DIY ideas for making your home cosy on a budget this winter
Posted on Wednesday, October 24th, 2018
If you have unpleasant memories of many winters spent feeling the chill even in your usually comforting home, there might something fundamentally wrong with your home’s ability to maintain heat. However, your budget might not quite stretch to a sophisticated heating system.
Fortunately, you can still warm up your home in ways not entailing turning up the thermostat and risking prohibitively high heating charges in the process. Here are some cheaper DIY alternatives.
Fit a wood burner into your home
Sarah Beeny, the well-known presenter of Channel 4 property shows including Property Ladder, has come out in favour of spending on a wood burner. In an article for Prima, she has called this tactic “a super-effective way of heating a number of spaces – little ones fit into the tiniest of areas.”
Wood burners are also 90% heat-efficient, as just 10% of their heat disappears through the chimney. This is the case with the majority of open fires, which are examples of direct heat sources. Be sure to check you have all the necessary permissions before installing the wood burner, however.
Properly seal the insulation in your home
Your efforts to heat your home comfortably could come to surprisingly little if gaps remain in your home’s insulation. Heat will escape through those gaps, whether they are in the loft insulation or around doors or windows incapable of firmly shutting.
If you feel draughts through the windows, one option is sourcing inexpensive cling film-style insulation that you can very easily fit. You can insulate floors with carpet that is thick in its underlay.
Make your own “cocoa station”
What exactly is a “cocoa station”? This is basically a unit where you can keep cocoa supplies in easy reach of your children or guests as they enter your home. Making a storage area of this type can, obviously, afford you to extend a warm welcome in more ways than one.
While it remains your decision exactly what form the cocoa station takes, supplies can serve as both practical and decorative elements if arranged in a basket or on a tray.
Add organic, rural elements to your interiors
Paradoxical though it might seem, letting yourself see fresh foliage fetched from outdoors, even when temperatures outside the home are frigid, can give you a cosier feeling while you remain indoors.
You can let your imagination run riot as you think about how you could give your home decor a rural touch. Potential ideas include placing pine branches in strategically-positioned canning jars – perhaps wrapped with birch bark – throughout the house.

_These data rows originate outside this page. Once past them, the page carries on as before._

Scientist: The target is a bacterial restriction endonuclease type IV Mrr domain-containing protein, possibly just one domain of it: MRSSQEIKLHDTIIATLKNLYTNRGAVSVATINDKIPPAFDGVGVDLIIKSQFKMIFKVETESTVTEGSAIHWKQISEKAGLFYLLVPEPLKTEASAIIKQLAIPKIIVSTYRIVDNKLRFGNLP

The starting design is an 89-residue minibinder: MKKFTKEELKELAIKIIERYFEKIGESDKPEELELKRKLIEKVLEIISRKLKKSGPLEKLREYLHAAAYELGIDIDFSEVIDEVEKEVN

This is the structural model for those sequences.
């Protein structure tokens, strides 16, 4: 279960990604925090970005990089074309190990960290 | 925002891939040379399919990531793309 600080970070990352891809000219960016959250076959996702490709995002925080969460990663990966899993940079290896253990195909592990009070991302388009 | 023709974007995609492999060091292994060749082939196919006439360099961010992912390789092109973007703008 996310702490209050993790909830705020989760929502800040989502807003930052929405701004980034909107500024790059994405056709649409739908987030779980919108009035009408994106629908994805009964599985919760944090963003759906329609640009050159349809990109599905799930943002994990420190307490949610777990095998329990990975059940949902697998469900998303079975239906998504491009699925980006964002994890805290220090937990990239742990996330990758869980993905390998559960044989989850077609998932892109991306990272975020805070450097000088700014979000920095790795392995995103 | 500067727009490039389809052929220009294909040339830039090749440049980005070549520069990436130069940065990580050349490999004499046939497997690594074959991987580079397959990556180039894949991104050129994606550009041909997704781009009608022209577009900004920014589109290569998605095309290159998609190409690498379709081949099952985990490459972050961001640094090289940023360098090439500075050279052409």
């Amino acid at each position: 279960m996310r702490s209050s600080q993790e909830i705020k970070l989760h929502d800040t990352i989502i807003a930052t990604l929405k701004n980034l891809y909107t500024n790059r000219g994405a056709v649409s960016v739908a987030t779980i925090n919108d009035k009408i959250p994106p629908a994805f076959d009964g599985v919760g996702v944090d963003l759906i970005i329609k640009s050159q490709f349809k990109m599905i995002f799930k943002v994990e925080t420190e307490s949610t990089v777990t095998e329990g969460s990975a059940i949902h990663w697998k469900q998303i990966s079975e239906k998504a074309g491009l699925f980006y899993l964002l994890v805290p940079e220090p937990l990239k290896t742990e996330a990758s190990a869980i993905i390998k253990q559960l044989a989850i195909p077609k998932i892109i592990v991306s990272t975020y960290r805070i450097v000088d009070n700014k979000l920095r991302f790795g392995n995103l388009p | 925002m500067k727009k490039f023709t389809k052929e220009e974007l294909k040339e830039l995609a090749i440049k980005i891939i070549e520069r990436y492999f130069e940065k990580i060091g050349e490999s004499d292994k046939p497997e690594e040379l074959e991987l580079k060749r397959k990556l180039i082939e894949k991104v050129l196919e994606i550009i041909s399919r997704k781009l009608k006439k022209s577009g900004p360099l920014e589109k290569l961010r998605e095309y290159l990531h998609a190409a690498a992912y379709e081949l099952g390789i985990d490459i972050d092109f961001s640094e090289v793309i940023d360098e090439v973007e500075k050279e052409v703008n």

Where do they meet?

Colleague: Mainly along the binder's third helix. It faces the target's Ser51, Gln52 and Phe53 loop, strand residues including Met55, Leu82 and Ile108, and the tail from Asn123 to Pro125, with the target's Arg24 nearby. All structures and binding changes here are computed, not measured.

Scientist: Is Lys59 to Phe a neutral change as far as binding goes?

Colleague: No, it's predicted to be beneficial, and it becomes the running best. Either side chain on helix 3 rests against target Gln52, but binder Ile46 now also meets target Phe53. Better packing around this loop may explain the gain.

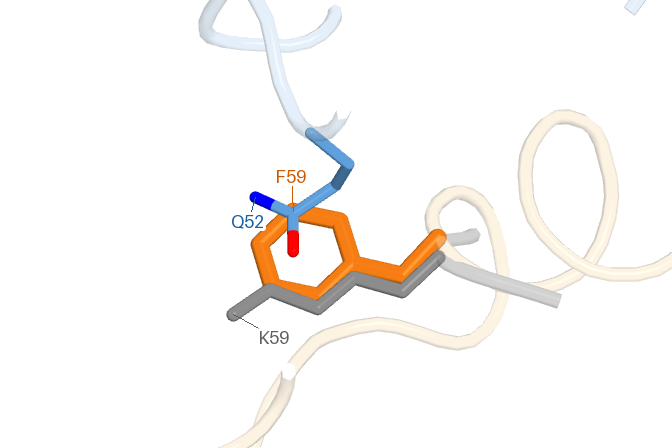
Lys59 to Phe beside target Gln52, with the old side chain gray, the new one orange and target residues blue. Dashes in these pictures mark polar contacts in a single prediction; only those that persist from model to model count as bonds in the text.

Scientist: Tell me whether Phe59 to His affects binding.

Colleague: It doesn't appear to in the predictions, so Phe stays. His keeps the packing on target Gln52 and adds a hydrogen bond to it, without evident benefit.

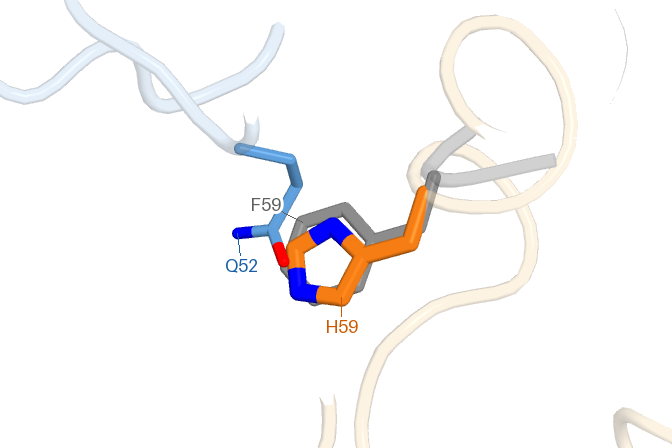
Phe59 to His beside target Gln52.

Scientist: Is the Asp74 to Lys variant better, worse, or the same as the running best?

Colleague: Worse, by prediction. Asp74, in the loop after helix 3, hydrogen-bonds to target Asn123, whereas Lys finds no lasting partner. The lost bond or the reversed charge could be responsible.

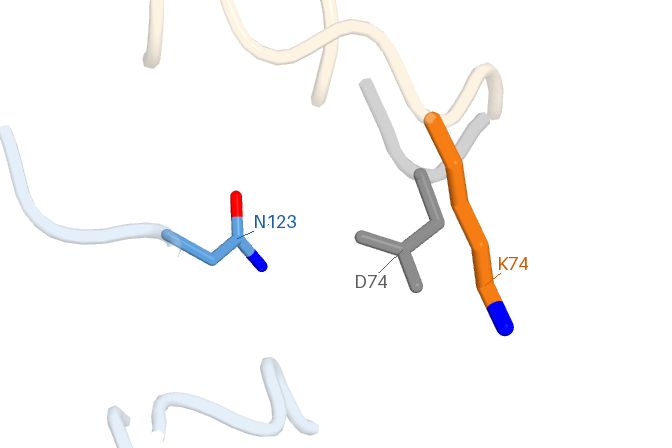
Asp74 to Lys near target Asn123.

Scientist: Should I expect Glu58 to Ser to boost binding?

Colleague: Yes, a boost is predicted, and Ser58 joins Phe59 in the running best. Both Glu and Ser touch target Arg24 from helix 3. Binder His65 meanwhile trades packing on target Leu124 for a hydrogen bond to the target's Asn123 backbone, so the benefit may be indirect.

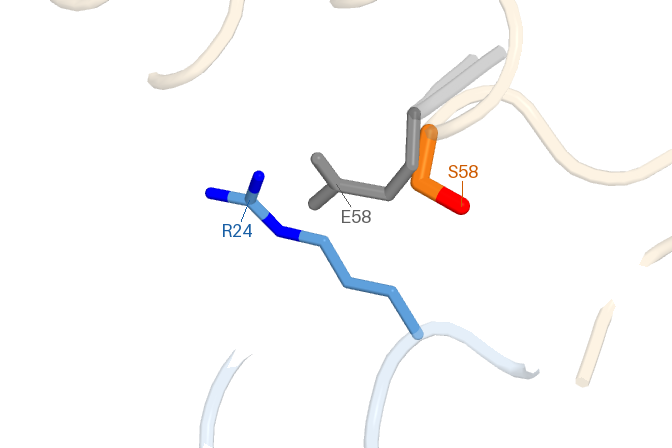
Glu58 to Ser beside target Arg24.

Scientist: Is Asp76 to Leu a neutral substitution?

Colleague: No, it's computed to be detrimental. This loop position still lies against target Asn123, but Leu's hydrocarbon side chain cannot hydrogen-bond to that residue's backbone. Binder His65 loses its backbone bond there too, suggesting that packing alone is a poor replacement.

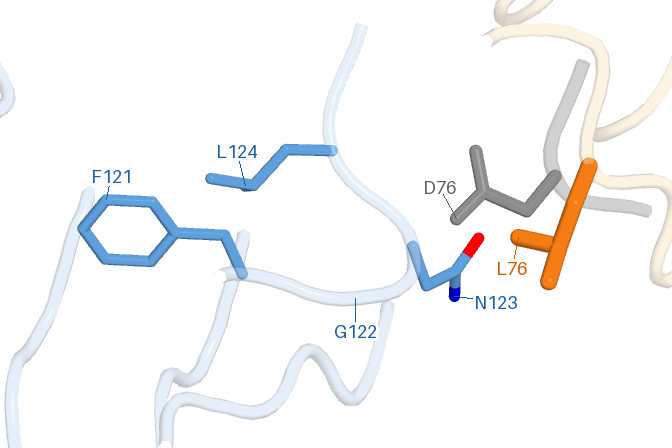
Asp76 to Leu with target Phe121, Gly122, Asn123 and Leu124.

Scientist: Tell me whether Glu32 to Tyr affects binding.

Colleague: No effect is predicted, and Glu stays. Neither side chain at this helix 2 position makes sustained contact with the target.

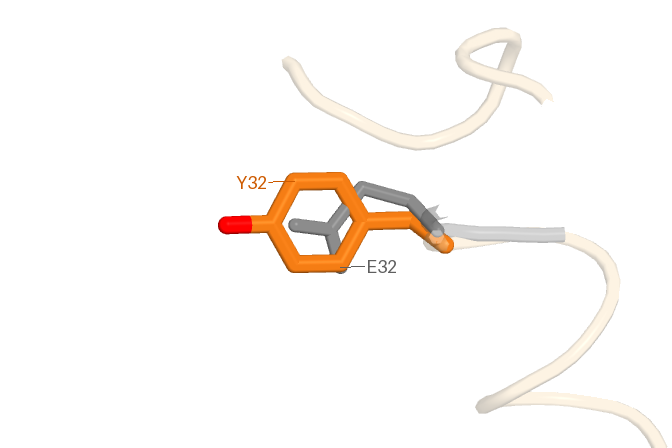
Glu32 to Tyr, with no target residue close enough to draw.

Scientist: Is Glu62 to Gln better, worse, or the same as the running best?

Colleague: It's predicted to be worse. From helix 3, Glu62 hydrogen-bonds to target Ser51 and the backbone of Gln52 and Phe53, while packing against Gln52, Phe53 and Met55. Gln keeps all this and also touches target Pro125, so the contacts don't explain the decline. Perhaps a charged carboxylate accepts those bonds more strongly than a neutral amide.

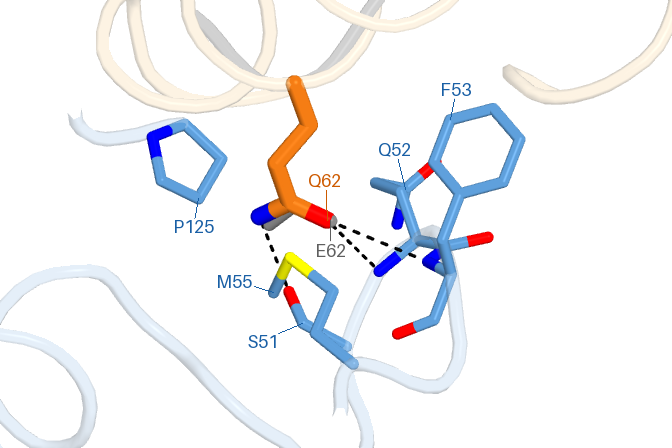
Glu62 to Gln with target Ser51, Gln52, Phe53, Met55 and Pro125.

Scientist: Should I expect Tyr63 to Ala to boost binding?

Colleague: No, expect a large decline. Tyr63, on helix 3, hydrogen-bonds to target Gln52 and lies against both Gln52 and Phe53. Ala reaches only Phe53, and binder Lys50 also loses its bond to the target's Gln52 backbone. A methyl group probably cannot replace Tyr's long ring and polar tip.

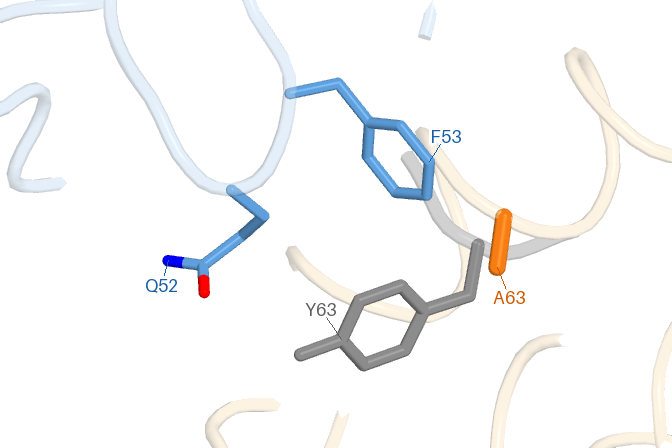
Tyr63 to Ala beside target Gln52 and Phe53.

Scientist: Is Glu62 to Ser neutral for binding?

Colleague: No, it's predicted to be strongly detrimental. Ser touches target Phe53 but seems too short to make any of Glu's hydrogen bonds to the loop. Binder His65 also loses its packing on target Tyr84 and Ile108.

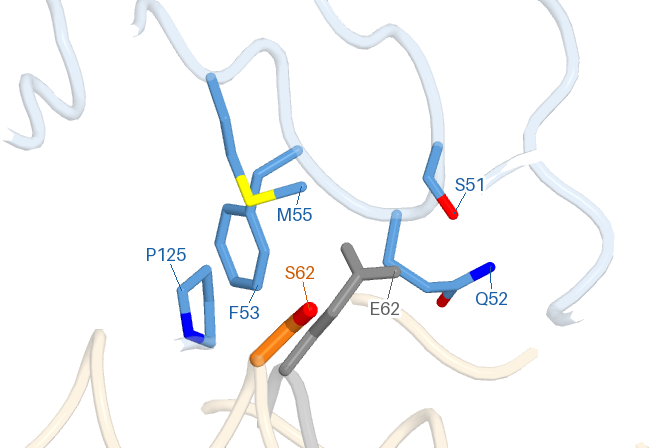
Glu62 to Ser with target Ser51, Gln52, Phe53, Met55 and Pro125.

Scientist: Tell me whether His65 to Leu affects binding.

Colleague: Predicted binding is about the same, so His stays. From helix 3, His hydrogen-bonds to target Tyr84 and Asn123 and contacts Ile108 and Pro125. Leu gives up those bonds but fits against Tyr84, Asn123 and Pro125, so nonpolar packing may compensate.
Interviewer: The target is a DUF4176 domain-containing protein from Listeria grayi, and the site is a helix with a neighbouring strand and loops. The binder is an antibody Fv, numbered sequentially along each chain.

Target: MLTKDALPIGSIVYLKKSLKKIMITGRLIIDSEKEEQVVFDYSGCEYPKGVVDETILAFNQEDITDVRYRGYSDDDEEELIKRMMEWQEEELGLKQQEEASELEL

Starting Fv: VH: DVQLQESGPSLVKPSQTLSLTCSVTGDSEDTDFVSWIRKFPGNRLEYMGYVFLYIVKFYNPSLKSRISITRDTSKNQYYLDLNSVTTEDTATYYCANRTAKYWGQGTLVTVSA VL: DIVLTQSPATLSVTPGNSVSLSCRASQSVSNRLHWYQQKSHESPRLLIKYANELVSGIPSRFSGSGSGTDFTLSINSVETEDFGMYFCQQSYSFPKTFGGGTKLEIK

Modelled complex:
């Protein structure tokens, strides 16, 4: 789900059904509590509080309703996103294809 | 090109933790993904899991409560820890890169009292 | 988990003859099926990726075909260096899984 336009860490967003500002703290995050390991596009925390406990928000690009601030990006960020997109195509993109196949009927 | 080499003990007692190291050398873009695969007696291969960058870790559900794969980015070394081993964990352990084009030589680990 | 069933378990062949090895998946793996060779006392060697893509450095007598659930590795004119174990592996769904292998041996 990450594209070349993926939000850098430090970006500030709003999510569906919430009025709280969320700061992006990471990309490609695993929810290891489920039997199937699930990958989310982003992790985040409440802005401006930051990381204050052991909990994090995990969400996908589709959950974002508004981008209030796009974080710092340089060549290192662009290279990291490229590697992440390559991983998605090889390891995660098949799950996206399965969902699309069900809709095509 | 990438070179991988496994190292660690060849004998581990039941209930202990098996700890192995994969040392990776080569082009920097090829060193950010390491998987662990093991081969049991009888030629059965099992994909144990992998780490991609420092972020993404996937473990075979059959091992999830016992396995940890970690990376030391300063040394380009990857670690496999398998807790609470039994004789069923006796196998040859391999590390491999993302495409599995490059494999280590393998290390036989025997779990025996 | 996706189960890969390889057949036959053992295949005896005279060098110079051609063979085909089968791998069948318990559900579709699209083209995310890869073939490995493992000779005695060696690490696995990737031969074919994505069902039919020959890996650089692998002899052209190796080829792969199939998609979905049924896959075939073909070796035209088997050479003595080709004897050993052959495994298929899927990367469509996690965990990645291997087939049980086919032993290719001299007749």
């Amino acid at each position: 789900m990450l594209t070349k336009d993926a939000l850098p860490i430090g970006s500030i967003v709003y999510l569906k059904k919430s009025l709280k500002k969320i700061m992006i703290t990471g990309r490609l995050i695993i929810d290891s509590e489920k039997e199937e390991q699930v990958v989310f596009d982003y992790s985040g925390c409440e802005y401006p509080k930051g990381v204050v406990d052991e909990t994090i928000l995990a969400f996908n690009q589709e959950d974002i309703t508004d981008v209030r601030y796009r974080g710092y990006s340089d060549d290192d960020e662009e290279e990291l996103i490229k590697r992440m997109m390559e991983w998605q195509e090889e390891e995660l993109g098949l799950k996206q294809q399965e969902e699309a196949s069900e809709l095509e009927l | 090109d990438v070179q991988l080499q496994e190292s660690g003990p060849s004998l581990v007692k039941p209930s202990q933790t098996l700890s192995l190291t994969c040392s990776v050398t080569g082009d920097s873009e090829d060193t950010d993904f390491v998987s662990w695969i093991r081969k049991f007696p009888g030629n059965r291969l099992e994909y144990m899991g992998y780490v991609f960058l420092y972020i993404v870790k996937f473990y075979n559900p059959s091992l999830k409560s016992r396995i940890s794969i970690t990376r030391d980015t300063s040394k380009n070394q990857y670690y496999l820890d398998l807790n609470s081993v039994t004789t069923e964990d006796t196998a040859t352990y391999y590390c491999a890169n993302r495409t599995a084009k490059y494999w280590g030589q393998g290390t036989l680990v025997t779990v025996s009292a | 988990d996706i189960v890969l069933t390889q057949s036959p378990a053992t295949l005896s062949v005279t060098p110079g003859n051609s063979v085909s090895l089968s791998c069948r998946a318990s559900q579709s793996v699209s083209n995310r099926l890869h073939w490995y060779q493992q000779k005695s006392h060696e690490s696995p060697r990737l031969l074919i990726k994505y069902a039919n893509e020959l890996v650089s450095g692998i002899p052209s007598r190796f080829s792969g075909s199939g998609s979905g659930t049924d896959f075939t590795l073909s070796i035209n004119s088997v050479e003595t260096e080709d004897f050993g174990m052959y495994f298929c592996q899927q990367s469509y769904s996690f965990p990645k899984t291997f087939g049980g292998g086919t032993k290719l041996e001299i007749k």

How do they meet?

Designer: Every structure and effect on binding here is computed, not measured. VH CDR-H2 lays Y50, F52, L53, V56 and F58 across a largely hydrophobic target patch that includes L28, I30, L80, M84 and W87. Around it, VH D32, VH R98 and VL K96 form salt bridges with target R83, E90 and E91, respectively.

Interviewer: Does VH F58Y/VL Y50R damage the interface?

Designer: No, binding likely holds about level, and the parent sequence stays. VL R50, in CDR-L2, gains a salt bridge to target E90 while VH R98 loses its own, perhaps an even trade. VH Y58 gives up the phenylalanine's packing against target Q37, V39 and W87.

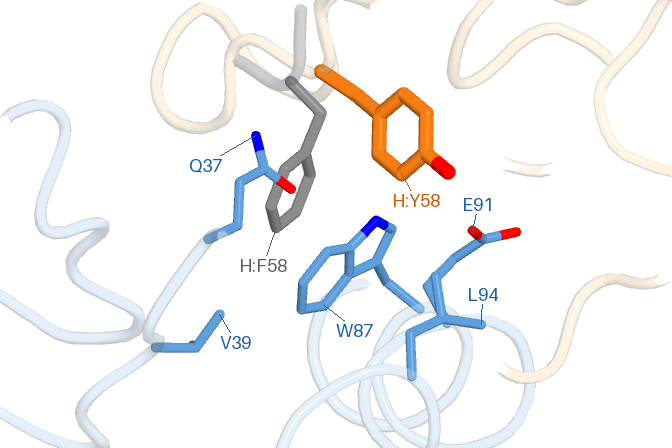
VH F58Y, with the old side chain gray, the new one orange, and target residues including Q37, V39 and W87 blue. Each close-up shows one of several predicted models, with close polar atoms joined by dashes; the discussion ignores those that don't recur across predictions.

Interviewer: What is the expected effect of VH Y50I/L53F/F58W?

Fill out your bathroom with new features
The bathroom is obviously part of the house to which you are accustomed to paying regular visits. For this reason, there is great importance to keeping it comfortably warm, but you might remain in the dark about how you could do this when your finances are tight.
Fortunately, if you wait until the January sales, you could cost-effectively pick up bath sheets and a thicker bathmat, both of which can help in warming up a bathroom, the Better Homes & Gardens website explains.